*** Information given Section Begins ***

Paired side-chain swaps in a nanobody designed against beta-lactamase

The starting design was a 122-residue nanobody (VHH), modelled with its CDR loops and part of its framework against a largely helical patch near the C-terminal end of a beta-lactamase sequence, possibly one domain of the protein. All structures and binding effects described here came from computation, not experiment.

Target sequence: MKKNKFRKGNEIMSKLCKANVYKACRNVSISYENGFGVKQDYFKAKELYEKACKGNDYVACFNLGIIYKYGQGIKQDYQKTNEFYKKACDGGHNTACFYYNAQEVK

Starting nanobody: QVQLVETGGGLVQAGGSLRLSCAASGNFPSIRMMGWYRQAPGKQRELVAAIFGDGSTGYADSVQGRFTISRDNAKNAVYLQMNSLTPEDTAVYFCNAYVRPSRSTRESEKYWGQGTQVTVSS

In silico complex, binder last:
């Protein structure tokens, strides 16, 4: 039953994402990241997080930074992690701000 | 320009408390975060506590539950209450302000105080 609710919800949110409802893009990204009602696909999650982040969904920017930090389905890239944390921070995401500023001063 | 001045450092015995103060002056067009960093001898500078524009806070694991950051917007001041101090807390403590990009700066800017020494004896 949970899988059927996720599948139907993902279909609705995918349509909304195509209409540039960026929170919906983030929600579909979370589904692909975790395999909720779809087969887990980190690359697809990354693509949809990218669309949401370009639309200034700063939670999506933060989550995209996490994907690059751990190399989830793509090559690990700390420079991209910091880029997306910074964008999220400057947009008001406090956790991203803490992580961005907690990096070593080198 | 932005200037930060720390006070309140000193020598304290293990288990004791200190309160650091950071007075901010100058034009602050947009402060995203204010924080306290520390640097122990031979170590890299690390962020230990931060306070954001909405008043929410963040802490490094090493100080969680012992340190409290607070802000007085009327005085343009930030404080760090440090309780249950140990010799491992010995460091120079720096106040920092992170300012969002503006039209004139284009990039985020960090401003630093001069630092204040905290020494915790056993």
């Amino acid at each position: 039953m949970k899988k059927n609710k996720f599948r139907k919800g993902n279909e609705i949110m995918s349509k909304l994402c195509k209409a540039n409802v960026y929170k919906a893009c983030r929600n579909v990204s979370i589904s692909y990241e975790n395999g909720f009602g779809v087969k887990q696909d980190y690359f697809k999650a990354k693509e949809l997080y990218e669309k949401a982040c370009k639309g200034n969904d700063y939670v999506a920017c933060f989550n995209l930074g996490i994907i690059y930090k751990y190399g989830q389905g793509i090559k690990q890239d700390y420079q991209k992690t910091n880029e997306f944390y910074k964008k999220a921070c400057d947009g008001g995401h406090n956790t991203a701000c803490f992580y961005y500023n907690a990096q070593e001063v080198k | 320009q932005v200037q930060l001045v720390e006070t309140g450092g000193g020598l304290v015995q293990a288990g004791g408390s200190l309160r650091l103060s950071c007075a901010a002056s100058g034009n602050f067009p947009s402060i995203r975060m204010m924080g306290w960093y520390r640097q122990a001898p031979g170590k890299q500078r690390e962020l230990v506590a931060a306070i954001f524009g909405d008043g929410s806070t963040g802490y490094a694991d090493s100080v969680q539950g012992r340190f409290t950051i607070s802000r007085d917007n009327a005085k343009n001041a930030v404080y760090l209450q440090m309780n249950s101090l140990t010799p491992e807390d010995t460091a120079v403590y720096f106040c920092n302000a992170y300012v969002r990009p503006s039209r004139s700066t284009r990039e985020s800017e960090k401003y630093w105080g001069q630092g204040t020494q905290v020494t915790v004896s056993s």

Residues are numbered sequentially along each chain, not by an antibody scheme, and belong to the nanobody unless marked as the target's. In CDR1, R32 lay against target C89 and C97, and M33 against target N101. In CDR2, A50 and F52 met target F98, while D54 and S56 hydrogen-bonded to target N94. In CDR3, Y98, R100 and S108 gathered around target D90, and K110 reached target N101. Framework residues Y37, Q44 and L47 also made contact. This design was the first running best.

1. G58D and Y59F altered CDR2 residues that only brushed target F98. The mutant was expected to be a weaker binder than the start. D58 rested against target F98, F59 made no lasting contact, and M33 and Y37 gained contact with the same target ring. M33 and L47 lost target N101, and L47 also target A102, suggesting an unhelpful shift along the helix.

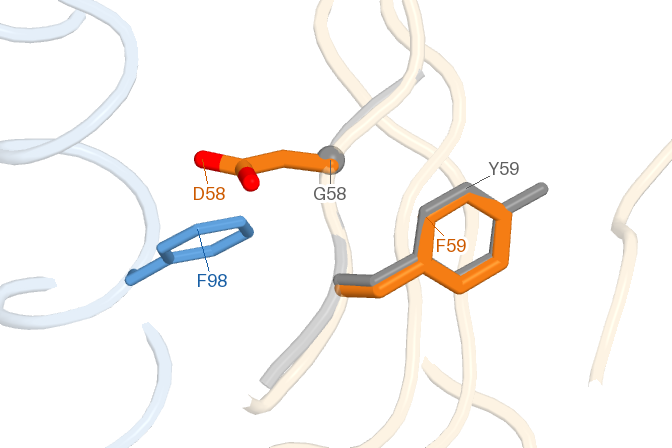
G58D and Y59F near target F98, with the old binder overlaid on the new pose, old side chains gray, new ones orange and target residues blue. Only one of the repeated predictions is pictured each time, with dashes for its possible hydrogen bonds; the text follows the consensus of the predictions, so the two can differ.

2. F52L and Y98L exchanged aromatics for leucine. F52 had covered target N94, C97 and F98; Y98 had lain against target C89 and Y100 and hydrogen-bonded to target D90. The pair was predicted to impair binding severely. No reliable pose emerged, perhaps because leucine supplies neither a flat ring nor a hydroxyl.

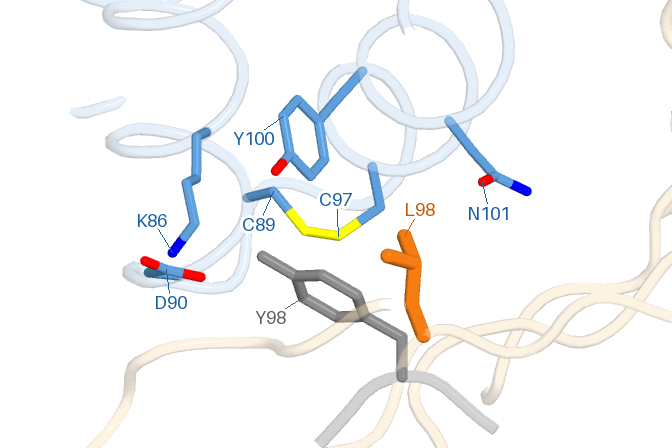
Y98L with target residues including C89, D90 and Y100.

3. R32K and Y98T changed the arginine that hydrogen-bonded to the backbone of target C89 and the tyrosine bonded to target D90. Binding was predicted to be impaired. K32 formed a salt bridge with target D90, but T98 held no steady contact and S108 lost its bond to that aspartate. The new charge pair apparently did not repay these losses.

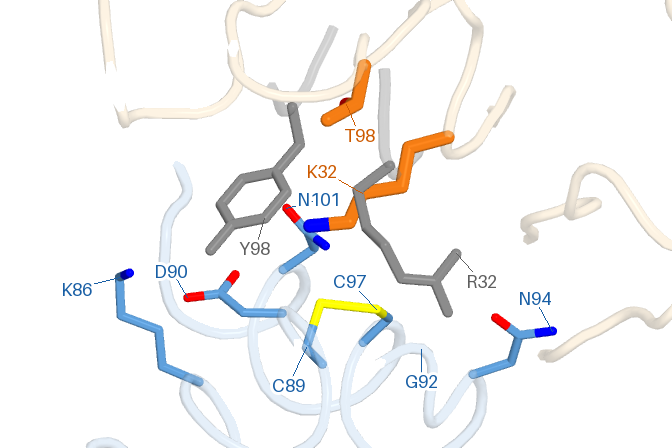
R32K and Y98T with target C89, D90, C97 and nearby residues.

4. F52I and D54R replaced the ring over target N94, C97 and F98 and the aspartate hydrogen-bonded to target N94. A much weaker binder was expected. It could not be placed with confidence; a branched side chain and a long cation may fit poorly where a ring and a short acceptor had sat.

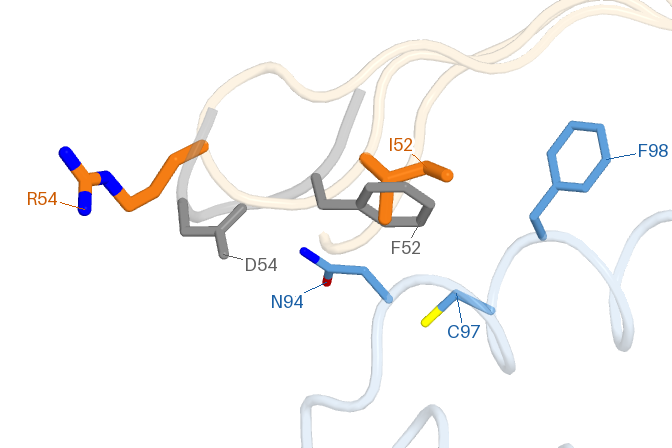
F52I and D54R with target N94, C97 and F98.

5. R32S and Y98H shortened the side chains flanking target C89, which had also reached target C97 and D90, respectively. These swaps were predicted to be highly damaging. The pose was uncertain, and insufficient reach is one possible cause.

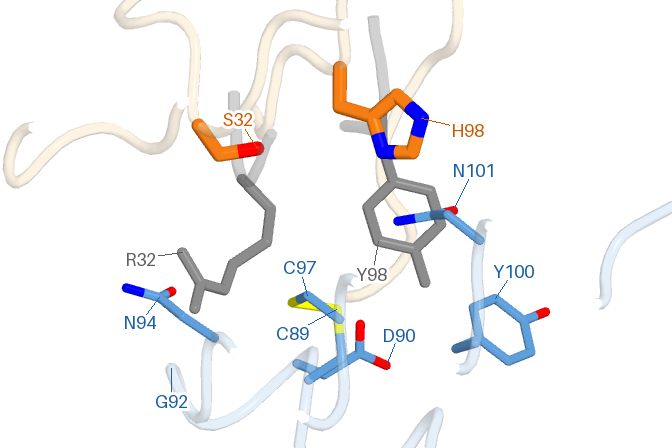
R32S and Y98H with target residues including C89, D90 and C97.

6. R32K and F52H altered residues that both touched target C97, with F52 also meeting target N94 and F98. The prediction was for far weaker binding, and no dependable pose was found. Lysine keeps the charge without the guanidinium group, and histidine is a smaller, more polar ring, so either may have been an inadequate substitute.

*** Information given Section Ends ***
*** Information given Section Begins ***

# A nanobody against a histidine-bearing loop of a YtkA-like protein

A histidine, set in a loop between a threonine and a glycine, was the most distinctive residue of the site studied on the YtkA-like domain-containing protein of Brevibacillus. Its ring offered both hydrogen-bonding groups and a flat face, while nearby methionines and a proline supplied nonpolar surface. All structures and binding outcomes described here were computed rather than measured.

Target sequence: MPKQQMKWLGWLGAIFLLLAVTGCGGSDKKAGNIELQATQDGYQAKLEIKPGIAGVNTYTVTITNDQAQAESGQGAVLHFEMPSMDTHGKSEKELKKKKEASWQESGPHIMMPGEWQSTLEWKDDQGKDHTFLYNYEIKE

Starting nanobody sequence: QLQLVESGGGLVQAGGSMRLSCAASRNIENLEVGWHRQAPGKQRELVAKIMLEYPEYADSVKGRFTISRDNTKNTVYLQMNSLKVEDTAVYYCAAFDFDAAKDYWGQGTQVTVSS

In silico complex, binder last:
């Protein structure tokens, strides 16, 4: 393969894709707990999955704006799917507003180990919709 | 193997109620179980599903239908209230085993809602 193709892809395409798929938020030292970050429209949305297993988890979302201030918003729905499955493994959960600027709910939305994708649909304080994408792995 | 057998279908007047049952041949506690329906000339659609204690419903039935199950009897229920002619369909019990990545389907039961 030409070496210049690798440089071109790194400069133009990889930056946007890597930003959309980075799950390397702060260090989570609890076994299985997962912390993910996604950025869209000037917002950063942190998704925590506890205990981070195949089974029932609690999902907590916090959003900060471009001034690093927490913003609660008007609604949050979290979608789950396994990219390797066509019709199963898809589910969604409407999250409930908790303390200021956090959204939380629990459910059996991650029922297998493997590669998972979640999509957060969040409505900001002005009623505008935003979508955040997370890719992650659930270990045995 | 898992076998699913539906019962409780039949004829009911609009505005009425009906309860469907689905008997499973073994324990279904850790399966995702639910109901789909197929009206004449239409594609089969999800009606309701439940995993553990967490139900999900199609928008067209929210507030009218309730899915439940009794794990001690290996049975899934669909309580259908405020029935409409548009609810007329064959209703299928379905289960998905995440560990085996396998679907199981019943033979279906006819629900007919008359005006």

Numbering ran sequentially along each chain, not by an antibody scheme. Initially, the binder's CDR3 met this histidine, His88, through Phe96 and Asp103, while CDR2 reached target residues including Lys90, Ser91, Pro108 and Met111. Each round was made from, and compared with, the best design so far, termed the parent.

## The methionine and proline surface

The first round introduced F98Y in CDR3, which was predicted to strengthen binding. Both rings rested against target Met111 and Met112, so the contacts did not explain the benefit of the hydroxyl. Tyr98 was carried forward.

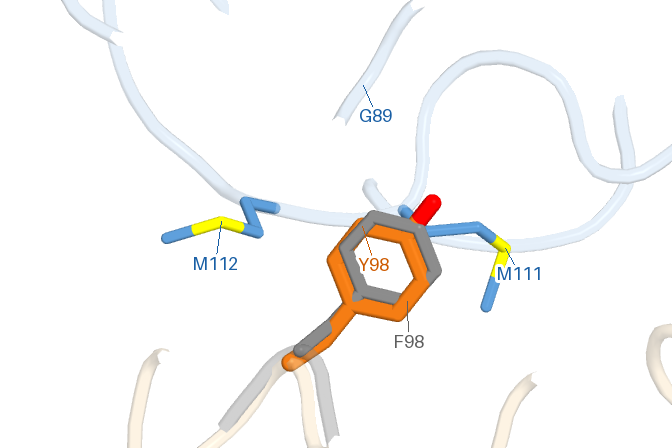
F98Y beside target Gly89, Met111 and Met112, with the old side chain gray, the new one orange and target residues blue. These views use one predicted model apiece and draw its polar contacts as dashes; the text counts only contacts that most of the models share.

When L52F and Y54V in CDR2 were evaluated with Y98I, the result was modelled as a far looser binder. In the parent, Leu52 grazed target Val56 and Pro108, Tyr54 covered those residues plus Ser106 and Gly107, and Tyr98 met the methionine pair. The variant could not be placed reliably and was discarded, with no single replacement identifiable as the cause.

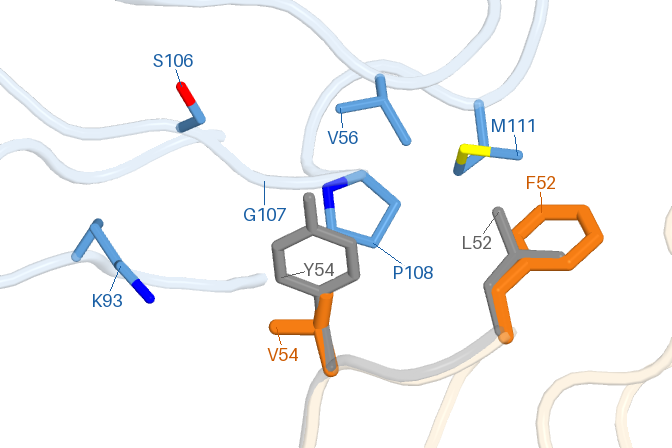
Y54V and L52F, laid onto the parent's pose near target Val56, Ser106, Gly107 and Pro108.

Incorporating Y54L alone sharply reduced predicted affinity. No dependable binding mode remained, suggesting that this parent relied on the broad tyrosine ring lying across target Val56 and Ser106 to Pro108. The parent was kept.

*** Information given Section Ends ***
*** Information given Section Begins ***

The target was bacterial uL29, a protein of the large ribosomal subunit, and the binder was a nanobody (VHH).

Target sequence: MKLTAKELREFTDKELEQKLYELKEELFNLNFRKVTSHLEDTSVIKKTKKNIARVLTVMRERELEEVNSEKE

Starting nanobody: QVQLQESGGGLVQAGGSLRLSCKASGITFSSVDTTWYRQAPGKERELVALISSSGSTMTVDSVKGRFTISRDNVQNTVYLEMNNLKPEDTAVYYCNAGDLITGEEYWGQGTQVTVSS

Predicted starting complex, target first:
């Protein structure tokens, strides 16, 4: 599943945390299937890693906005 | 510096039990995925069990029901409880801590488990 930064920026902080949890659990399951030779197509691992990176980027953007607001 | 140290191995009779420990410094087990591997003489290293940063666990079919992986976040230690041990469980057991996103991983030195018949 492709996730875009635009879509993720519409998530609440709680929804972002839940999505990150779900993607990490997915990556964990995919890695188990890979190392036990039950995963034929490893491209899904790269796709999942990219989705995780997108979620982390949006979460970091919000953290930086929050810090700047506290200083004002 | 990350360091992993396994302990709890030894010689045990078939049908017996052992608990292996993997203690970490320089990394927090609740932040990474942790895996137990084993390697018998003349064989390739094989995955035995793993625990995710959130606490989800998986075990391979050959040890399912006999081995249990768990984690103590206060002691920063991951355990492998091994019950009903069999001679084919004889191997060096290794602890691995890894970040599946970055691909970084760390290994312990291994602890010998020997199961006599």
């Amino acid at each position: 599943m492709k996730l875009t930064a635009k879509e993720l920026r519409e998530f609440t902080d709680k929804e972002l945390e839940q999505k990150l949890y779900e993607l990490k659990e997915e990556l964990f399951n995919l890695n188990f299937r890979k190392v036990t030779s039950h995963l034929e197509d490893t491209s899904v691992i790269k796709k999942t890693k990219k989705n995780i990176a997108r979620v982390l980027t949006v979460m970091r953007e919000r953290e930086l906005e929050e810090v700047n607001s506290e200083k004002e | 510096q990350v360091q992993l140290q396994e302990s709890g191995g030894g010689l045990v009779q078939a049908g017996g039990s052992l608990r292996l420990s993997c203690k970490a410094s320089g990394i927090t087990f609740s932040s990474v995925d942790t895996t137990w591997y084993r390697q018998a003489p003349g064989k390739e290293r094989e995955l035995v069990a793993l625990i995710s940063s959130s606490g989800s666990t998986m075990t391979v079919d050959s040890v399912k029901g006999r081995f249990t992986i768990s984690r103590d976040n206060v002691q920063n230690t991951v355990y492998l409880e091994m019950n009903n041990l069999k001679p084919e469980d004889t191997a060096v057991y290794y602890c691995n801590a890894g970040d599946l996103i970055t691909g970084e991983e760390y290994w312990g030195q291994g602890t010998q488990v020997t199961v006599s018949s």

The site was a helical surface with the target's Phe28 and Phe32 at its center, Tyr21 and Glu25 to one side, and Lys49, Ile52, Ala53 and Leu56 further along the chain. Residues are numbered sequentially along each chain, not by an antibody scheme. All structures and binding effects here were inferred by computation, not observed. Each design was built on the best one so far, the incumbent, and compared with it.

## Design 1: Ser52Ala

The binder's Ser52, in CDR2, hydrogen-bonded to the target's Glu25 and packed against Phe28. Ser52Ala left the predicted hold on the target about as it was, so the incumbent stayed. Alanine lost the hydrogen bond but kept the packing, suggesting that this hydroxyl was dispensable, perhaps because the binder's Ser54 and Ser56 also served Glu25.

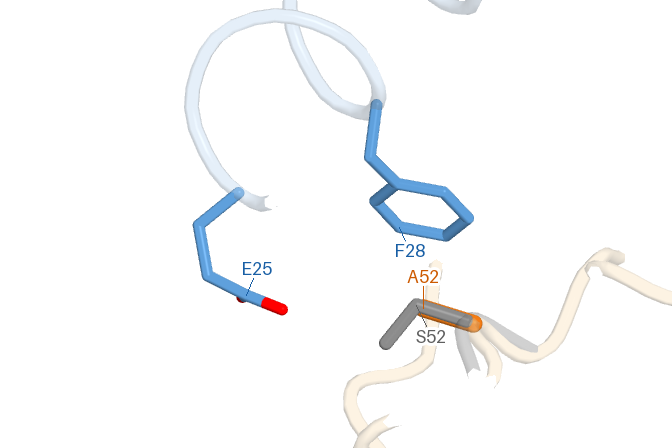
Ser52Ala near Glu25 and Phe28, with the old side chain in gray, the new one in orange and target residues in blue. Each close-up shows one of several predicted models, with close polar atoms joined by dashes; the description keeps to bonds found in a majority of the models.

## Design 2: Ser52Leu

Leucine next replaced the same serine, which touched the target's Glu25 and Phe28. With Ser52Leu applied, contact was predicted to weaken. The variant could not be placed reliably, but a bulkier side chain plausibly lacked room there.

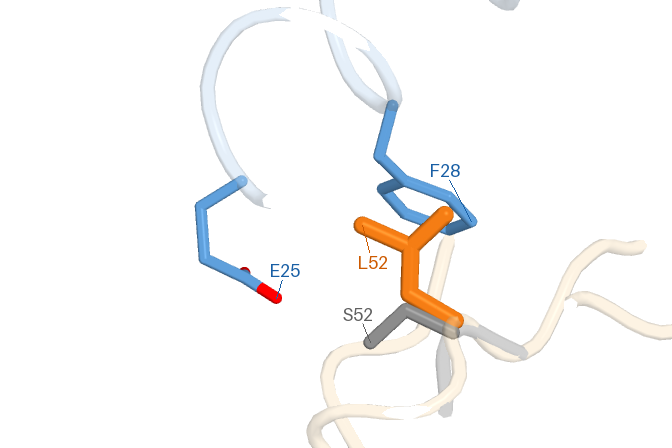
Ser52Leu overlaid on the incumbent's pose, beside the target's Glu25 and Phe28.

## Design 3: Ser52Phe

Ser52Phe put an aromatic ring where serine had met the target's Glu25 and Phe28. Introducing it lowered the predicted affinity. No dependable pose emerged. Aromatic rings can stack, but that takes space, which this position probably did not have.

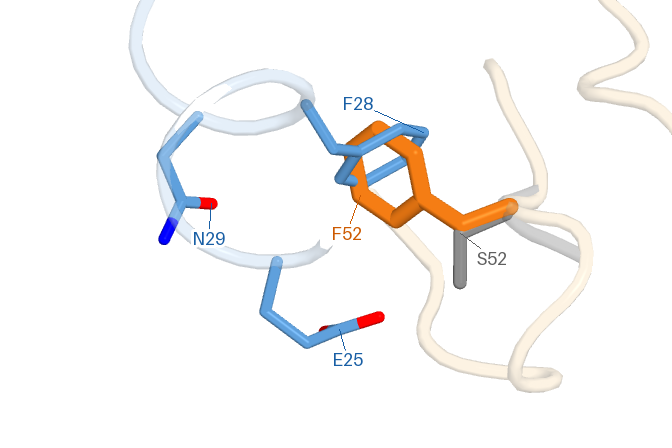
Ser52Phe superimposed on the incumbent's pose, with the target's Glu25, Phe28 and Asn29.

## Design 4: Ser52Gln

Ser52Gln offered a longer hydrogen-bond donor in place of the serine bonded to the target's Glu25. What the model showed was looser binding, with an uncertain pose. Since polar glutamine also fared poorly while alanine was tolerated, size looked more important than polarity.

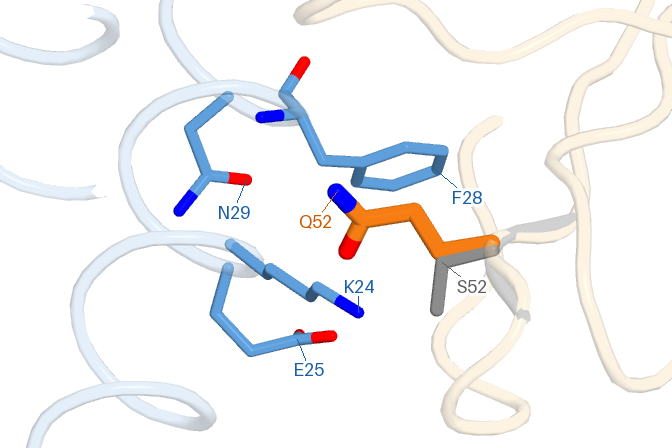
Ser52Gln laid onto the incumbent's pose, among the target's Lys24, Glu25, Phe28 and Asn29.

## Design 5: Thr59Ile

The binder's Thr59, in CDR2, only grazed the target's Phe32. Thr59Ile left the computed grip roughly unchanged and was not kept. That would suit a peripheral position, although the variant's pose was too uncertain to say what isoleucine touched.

*** Information given Section Ends ***

▸ **Work instruction**:
The reply should hold only the lines of the listing above starting at the line containing "The site was" and ending at the line containing "## Design 1: Ser52Ala", exactly as written.

▸ **Exercise output**:
The site was a helical surface with the target's Phe28 and Phe32 at its center, Tyr21 and Glu25 to one side, and Lys49, Ile52, Ala53 and Leu56 further along the chain. Residues are numbered sequentially along each chain, not by an antibody scheme. All structures and binding effects here were inferred by computation, not observed. Each design was built on the best one so far, the incumbent, and compared with it.

## Design 1: Ser52Ala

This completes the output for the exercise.